Richard Tobias, of English, remembered students' responses to a question on his teaching evaluations last term: What grade do you expect to get in this course?

"Half of the students wrote that they were expecting to get an A," said Tobias. "The other half said they expected a B. I ended up giving several C's and two D's to that same group of students."

Tobias, a Pitt English department faculty member since 1957, said he's seeing more undergrads who, upon receiving a C on a paper, respond: "This is the first C I ever got in my life!"

David Pratt, a chemistry faculty member here for the last 32 years, said: "Many students today seem to believe, 'There's this safety net that is going to catch me, no matter what I do in class.' I think that's different from, say, 10 years ago.

"I have to be careful about this, because I'm going to sound like a grumpy old man," Pratt added. "It's just that I'm seeing more students whose high expectations aren't connected to reality. Occasionally, when I'm forced to fail a student, the student will say to me: 'What do you mean you're giving me an F? I didn't get an F!' "I'm not sure where this comes from, and I'm not being critical. It's just an observation. What's important about this, from the faculty point of view, is that we should be aware of these attitudes and make a greater effort to engage students into really thinking about the course material. It makes teaching more challenging."
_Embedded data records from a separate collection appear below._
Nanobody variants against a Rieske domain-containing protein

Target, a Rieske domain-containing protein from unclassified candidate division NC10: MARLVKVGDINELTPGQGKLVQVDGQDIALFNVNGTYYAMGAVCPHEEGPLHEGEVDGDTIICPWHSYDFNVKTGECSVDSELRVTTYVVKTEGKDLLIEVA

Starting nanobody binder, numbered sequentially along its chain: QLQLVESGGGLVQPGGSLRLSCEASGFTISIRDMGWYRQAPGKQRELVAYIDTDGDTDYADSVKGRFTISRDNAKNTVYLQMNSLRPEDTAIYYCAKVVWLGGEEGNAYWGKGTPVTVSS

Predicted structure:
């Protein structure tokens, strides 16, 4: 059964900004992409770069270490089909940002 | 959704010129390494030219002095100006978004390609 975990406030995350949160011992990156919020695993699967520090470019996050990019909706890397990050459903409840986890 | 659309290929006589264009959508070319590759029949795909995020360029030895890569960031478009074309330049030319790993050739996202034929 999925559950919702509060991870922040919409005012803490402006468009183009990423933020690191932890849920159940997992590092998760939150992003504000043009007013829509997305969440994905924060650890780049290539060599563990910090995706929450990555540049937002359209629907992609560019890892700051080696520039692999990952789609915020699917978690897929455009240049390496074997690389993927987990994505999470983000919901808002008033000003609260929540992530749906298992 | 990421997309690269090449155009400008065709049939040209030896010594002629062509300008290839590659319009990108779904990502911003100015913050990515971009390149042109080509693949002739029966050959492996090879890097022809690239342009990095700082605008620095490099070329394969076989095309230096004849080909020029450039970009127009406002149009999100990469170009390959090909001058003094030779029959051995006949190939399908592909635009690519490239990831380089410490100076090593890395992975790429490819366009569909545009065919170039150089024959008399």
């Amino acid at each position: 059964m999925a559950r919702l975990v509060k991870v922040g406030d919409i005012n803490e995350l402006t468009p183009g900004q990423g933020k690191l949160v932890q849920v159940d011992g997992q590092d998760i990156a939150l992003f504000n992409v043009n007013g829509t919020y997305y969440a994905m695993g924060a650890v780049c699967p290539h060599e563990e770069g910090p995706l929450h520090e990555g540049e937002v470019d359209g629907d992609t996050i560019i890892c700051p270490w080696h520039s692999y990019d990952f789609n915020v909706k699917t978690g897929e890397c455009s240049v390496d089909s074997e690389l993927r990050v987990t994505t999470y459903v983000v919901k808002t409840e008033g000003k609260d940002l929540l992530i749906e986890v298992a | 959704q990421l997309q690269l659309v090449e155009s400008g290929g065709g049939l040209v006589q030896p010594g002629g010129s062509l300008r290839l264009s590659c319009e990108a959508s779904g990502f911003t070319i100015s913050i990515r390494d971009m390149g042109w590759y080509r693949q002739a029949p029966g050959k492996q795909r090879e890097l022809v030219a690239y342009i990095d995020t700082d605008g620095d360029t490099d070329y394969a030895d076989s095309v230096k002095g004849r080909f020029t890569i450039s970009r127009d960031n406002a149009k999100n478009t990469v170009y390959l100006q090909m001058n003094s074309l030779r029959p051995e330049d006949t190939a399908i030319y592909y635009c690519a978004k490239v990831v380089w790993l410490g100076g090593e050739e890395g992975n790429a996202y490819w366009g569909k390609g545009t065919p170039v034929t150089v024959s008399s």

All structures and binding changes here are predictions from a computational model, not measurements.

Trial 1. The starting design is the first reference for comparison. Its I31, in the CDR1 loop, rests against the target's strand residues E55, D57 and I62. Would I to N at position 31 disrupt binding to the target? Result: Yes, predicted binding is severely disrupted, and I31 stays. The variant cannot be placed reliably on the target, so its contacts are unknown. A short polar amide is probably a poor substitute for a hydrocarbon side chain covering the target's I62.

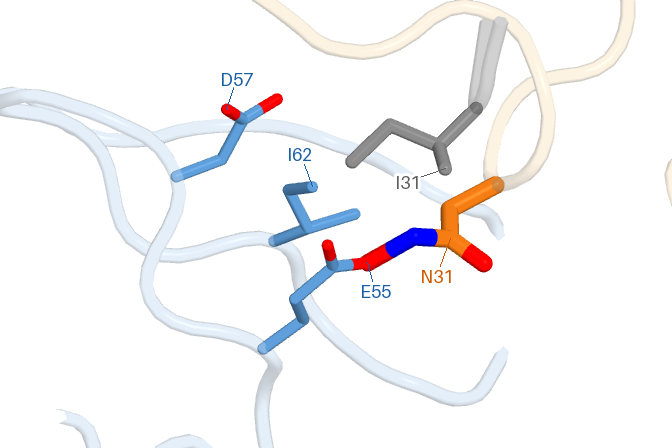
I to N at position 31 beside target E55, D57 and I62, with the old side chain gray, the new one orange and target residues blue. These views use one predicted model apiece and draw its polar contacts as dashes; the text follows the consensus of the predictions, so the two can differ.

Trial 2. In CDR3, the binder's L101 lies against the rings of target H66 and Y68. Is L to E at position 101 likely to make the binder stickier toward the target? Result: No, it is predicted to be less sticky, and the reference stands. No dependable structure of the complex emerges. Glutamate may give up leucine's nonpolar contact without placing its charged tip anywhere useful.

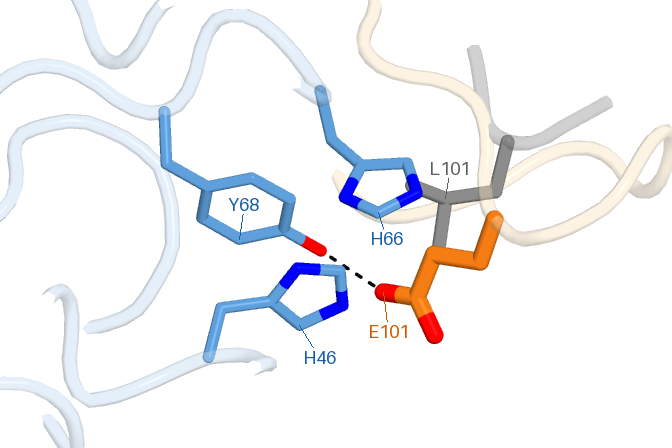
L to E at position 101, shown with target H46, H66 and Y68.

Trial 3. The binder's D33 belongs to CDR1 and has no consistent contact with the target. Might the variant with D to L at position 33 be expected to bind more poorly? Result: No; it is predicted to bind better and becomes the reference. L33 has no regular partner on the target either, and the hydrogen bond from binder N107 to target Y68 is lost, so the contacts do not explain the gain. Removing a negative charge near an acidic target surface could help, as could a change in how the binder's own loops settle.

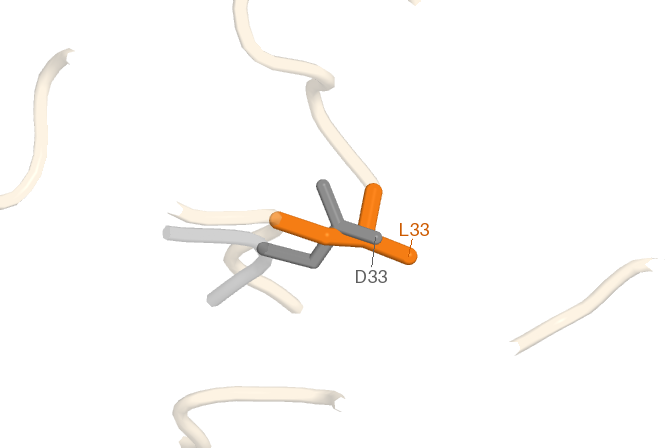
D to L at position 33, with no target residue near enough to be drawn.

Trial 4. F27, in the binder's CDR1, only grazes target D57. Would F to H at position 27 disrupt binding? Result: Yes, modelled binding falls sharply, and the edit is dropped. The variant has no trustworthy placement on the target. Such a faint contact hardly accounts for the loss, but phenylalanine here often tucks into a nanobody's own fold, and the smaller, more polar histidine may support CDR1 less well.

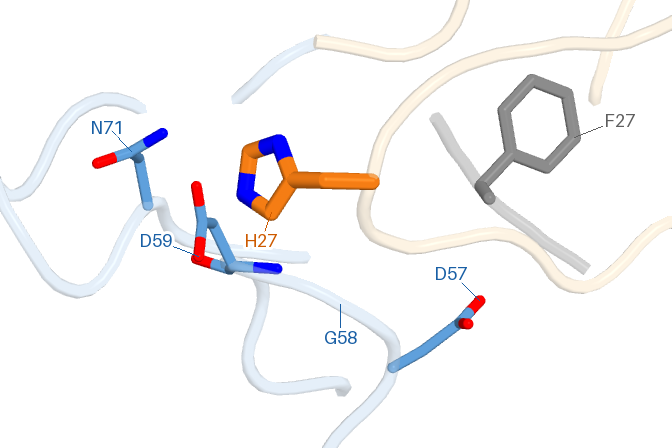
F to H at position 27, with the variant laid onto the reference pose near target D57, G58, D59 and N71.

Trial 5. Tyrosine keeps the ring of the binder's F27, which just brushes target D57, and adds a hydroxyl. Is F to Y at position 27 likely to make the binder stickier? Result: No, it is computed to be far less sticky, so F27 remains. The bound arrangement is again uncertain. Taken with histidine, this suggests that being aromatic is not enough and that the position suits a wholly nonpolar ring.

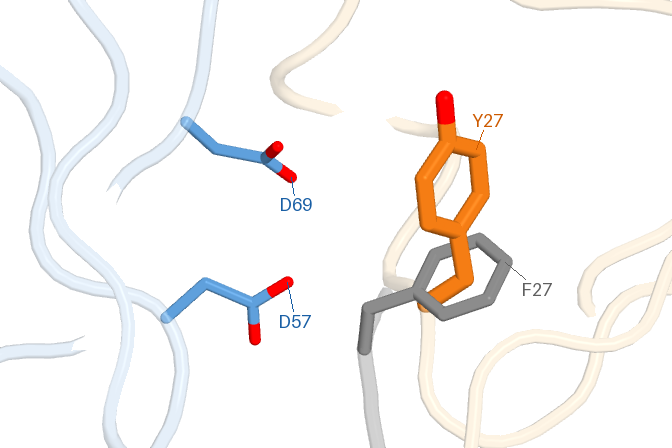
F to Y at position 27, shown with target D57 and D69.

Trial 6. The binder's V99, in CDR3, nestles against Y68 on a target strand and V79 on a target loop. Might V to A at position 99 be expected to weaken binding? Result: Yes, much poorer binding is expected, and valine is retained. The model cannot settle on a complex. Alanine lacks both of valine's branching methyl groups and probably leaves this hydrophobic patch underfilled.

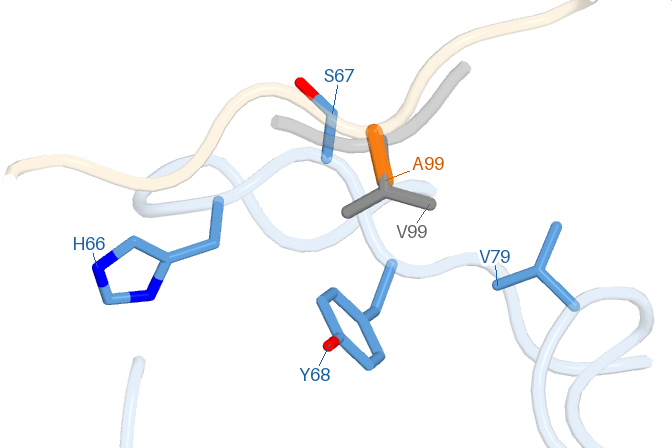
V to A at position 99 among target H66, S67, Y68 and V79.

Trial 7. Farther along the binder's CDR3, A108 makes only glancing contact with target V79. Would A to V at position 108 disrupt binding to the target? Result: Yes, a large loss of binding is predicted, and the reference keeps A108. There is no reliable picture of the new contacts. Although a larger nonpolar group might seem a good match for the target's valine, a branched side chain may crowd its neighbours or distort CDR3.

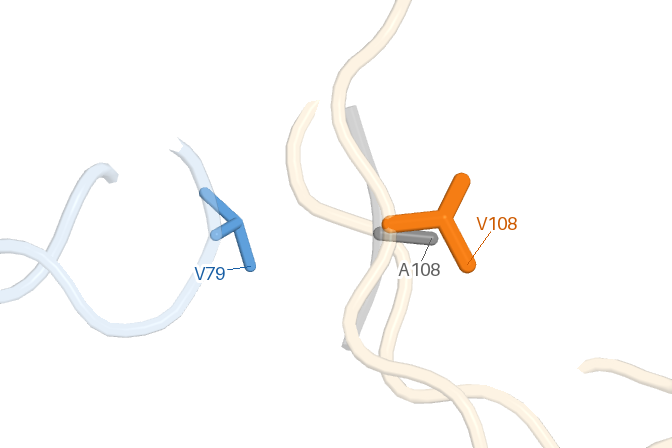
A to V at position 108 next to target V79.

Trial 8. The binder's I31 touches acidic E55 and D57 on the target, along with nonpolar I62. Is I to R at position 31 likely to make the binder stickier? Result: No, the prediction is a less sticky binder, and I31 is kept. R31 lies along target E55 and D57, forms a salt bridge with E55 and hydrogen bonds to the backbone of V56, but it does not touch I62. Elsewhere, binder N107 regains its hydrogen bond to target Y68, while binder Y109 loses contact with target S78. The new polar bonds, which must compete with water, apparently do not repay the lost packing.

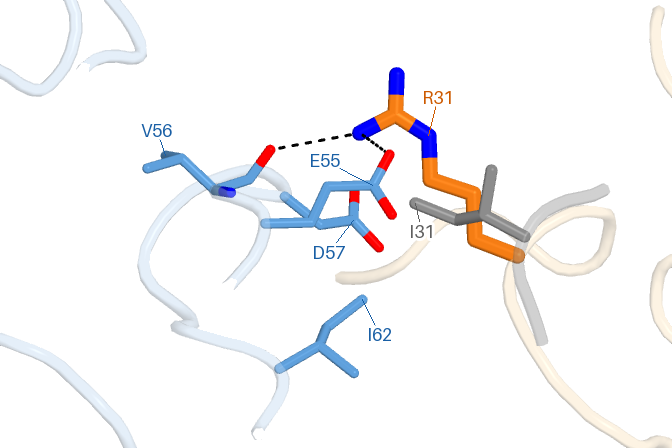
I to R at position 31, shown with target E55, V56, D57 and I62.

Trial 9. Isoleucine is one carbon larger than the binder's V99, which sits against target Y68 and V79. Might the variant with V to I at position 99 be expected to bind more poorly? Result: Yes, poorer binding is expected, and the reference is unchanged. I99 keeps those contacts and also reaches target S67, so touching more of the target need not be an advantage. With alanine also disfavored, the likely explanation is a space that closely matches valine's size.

Michael Kolar, a professor in mechanical engineering, said the attitude of today's students reflects a change in society. "I really believe the world is different from when I was growing up. Parents these days are having one, maybe two kids, and they lavish attention on them. That is the child's only experience. There isn't a sense of achievement apart from parents' praise, which may be exaggerated. They develop an expectation that their teachers will follow that pattern."

Kolar, who has been at Pitt since 1986, said earlier generations of professors tended to be harder graders. "A few years back, when several of the engineering faculty took early retirement, I think we lost many of the hardest graders," he said. "We had one professor, who even won a teaching award, who was very tough. If he had a 9 a.m. class, he'd lock the door at 9 and not let anybody in, and he counted attendance toward the grade."

Professors said it can be tempting, even for senior faculty, to award higher-than-deserved grades. ("It's much more pleasant to run a class when you're handing out all A's and B's," Brumble observed.) Where students' "grade expectations" really threaten to produce grade inflation, they said, is among young, untenured faculty members.

"What really matters," Pratt said, "is being fair with students, making sure they understand what you expect of them and that you respect them. If you can do that, the grade issue should become less important. But that can be hard to communicate to a junior faculty member who doesn't have a track record and confronts these kinds of pressures" to award high grades.